Maybe it was Avatar, maybe not, but for whatever reason 3D is hot. There was plenty of chatter with a 3D spin around Intel’s tri-gate announcement
last year. More recently a Barron’s headline read “Xilinx: 3-D Chip a Route to More Complex Semiconductors
”. It was certainly an upbeat article, almost giddy with phraseology including “it’s huge”. Why all the excitement? Is it because of the arrangement of multiple die within a single package? From the Barron’s article “... with the 3-D part deriving from the fact that two chips are “stacked” inside the package...”. It was not however readily apparent what the actual advance is was. Certainly Barron’s appears to focus on a 3D stacking of dice, but multi-chip packages are well known. In the end two questions: to what does the 3D term refer and what is the actual advance here?
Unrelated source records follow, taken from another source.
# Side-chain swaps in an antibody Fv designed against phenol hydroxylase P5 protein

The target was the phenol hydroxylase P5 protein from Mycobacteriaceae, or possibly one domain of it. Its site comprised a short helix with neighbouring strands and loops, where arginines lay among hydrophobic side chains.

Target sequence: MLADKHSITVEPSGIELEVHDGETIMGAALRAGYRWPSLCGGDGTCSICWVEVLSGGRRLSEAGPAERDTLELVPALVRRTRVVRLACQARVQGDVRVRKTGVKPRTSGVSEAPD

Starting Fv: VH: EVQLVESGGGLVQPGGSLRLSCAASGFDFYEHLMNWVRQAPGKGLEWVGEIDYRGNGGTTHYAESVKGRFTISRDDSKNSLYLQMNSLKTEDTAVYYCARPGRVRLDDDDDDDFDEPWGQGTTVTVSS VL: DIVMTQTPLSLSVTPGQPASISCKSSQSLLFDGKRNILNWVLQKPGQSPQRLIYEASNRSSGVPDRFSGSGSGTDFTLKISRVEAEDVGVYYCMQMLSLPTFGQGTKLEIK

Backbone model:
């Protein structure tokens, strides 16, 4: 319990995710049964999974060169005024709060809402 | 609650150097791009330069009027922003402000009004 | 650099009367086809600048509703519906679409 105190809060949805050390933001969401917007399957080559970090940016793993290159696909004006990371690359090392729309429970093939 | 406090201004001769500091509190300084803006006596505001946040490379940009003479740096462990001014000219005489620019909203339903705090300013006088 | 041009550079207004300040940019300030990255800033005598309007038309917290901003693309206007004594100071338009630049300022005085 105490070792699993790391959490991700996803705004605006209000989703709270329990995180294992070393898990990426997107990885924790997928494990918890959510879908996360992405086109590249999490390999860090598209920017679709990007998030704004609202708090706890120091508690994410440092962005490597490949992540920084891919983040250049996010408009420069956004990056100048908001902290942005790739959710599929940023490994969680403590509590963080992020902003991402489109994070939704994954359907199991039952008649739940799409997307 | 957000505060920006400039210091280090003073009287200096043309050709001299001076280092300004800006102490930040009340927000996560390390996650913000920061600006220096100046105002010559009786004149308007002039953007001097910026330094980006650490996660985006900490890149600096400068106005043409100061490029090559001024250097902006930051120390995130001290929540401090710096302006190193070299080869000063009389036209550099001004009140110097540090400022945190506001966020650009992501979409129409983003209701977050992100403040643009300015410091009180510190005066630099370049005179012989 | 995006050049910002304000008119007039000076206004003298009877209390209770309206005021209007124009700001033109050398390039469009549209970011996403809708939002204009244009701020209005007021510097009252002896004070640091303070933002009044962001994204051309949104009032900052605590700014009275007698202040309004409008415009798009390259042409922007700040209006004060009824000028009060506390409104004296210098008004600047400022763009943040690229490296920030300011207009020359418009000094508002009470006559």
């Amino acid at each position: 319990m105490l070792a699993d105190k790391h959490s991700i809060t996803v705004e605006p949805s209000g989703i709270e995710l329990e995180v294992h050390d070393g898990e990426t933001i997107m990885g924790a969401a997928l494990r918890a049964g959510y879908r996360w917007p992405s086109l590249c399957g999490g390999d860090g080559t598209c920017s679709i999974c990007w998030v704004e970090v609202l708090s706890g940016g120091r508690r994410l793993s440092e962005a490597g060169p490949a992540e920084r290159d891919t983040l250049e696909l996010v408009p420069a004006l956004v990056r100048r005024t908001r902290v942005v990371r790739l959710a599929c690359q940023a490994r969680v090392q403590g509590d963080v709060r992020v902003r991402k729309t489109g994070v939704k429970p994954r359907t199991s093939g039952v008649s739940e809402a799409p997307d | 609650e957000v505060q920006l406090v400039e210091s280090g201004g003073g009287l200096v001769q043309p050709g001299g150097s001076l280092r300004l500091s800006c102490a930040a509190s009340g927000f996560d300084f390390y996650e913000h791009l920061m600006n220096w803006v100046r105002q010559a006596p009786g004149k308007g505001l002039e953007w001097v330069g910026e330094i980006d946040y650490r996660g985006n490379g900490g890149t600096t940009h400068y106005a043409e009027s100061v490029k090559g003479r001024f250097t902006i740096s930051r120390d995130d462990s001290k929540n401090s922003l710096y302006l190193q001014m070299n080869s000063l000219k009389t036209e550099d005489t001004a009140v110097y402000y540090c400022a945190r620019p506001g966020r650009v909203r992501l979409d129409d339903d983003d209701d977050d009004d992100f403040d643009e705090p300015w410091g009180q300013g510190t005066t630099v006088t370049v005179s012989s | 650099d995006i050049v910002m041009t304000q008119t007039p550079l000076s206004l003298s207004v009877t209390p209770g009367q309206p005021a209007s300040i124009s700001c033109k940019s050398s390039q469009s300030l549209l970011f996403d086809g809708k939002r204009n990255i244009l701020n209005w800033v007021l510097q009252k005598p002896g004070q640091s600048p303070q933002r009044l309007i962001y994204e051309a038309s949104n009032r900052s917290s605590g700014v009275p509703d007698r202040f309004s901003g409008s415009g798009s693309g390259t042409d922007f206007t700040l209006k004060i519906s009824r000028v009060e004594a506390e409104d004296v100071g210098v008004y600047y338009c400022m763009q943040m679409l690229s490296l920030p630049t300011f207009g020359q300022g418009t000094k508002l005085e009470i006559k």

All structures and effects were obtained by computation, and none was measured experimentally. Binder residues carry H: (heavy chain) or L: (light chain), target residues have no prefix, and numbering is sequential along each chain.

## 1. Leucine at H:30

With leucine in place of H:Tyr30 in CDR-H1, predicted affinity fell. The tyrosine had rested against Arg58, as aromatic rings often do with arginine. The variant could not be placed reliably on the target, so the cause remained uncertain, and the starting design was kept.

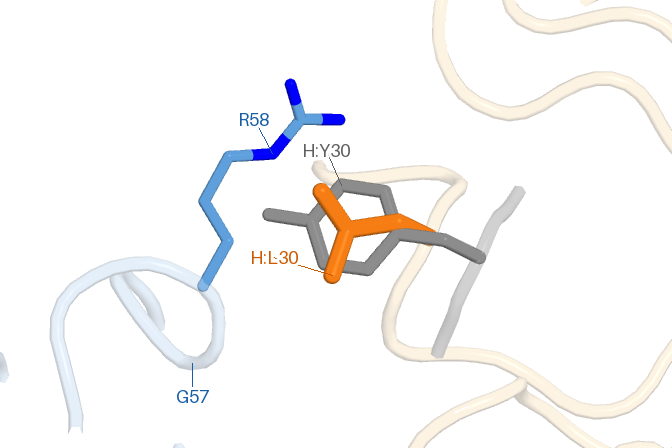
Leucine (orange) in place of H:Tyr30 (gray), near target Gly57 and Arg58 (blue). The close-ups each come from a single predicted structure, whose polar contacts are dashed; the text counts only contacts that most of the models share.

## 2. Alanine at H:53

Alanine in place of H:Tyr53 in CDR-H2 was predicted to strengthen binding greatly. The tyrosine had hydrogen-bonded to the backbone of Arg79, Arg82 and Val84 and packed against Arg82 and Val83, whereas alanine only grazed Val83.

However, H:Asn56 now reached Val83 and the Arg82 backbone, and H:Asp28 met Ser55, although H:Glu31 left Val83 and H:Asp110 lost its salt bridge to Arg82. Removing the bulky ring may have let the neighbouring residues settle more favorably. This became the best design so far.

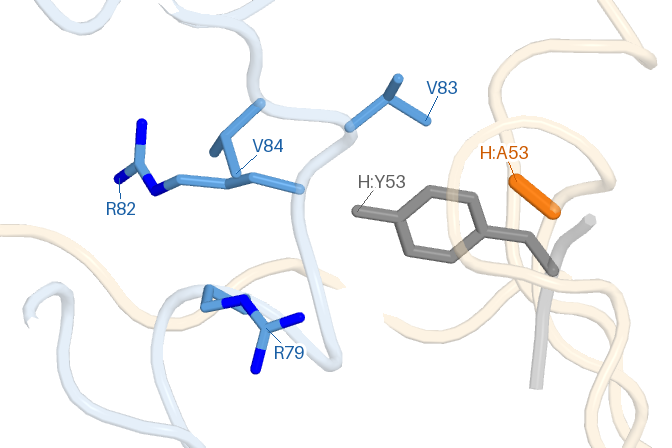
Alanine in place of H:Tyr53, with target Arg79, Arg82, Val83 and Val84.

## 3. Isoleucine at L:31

Let’s poke around a bit with a search, and then dig into Xilinx’s original press release, and the USPTO database.
Slide courtesy Freescale Marketing
An EETimes article
from March 2011 popped up very quickly in initial searching. The article, which was a reprint of a Xilinx publication, very clearly discusses the placement of die side-by-side on a silicon interposer. This is also illustrated in a package cross-section presented in Figure 3. In this cross-section, reproduced here, the two active die are seen at the top of the image. The die edges are at the very left of the image. So, we know the active die are not stacked. In fact the article specifically teaches away from stacking the die:
“By positioning dice next to each other and interfaced to the ball-grid array, the device avoids the thermal flux, signal integrity and design tool flow issues that would have accompanied a purely vertical die-stacking approach.”
So, from where did this 3D talk originate? The Xilinx press release announcing initial shipments
was titled “Xilinx ships World’s First Heterogeneous 3D FPGA." We know the active dice are not stacked, so maybe the 3D reference actually includes the silicon interposer to which the active die are connected. Maybe a bit of a red herring, but it does come back to the notion of perpetual motion. The second time around and the interpretation moves away from the original, even with an interview.
Now to the question of the actual development. The side-by-side arrangement of multiple die in a package is not new. Freescale, for example, implements a similar orientation in their Redistributed Chip Packaging (RCP) technology
The Xilinx press release said “world’s first heterogeneous 3D FPGA”. The first sentence then adds the phrase “all programmable”. So on a macro scale the development may simply be the implementation of this packaging technology to the heterogeous combination of die that includes an FPGA.
What about a finer scale? Is there a Xilinx technology within this genre of packaging that makes their “heterogeneous 3D FPGA” possible? Off to the US patent office database. Searching the published applications finds a number of recent documents in the area of the packaging. It may be within these documents that specific aspects of technology that allow the integration of an FPGA and transceivers in a single package are described. They might include advances that improve noise isolation or heat dissipation, for example. There is also the possibility that patent applications related to the enabling bits of technology are not yet be published. Whatever the case, it would not surprise if the real excitement lies in a more subtle aspect of the technology. However, to find out we have to get off the perpetual motion machine and look around.